New Durham detention director aims to stem suicides

DURHAM, N.C. (WNCN) — The man now overseeing detention in Durham County wants to cut suicide behind bars.

Col. Anthony Prignano, 49, has been promoted to the Director of Detention Services at the Durham County Detention Facility. Prignano will oversee the Durham County Detention Facility and its 232 employees.

“Col. Prignano is working with an excellent staff that will benefit from his experience, training, and support,” said Sheriff Mike Andrews. “I’ve charged Col. Prignano with the daily assignment of making the detention facility better than it was the day before.”

Prignano joined the Sheriff’s Office in 1995 as a detention officer and quickly rose to several supervisory and management positions within the Agency.

“I’m eager to return to the place where I got my start at the Sheriff’s Office,” said Prignano. “Providing detention services is a great responsibility and an honorable profession.”


He says he’s ready to tackle challenges at the jail.

“I see each step as an opportunity to improve,” he said.

One priority on Prignano’s list of improvements is preventing future in-custody suicides.

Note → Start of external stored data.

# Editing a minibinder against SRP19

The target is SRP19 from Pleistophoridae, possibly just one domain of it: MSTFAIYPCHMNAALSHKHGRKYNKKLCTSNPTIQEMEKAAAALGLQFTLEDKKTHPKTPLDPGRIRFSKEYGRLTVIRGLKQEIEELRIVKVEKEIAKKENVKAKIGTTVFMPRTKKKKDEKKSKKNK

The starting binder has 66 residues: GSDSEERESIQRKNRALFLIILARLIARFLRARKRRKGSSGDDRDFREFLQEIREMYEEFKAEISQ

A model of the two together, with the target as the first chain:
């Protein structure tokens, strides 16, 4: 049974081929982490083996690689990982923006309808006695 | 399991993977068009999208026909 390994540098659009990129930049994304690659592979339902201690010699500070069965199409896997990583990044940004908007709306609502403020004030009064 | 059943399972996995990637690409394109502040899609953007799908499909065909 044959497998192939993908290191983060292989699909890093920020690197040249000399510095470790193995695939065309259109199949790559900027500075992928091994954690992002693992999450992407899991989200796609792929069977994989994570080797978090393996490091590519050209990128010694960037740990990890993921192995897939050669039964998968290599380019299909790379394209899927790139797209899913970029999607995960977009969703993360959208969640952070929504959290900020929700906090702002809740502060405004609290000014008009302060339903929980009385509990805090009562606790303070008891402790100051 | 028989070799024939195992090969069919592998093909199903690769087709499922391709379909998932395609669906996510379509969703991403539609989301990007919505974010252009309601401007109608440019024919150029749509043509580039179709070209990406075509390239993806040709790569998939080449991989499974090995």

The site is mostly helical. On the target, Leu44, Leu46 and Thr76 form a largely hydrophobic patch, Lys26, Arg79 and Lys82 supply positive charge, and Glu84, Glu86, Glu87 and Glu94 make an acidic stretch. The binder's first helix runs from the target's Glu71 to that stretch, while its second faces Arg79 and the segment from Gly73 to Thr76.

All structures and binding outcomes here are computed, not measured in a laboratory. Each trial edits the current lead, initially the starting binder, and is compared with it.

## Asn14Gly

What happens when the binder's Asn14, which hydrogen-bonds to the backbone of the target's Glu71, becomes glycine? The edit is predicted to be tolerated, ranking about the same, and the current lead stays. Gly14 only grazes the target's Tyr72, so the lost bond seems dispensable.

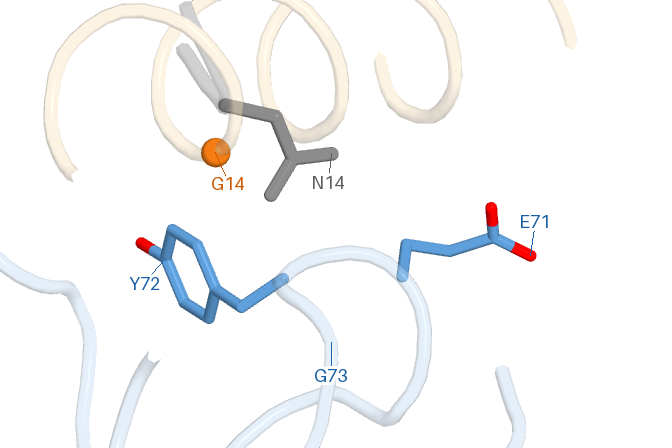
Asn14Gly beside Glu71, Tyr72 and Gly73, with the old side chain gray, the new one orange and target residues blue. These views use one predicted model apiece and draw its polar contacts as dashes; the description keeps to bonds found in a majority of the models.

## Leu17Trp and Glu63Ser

In March, Uniece Fennell, 17, died in her cell.

The Sheriff’s Office says she was found hanging from a bed sheet attached to a window.

“In the cells, if you would, there was an opportunity to use certain parts of that cell to assist in suicides,” said Prignano. “So, we are covering up, using some grates”

After Fennell’s death, her family called for change.

“This has to stop,” said Tarshella Fountain, Fennell’s sister. “Suicides. Abuse.”

Prignano says it’s a priority to make sure every cell in the facility is modified with new vents, and adding a back covering on windows to prevent sheets from hanging.

Seventy-two cells have been modified.

“Looking at the overall picture, regardless, you always want to say, ‘Ok, where are my weak spots, where can I improve, and where can I do things better,’” he said.

Prignano says he plans to move forward with bringing mental health pods to the jail.

Prignano was among several applicants who participated in a screening process conducted by an independent consultant firm. The search committee consisted of corrections experts, former jailers, and community members. They reviewed each application, conducted interviews, and made a recommendation to the Sheriff.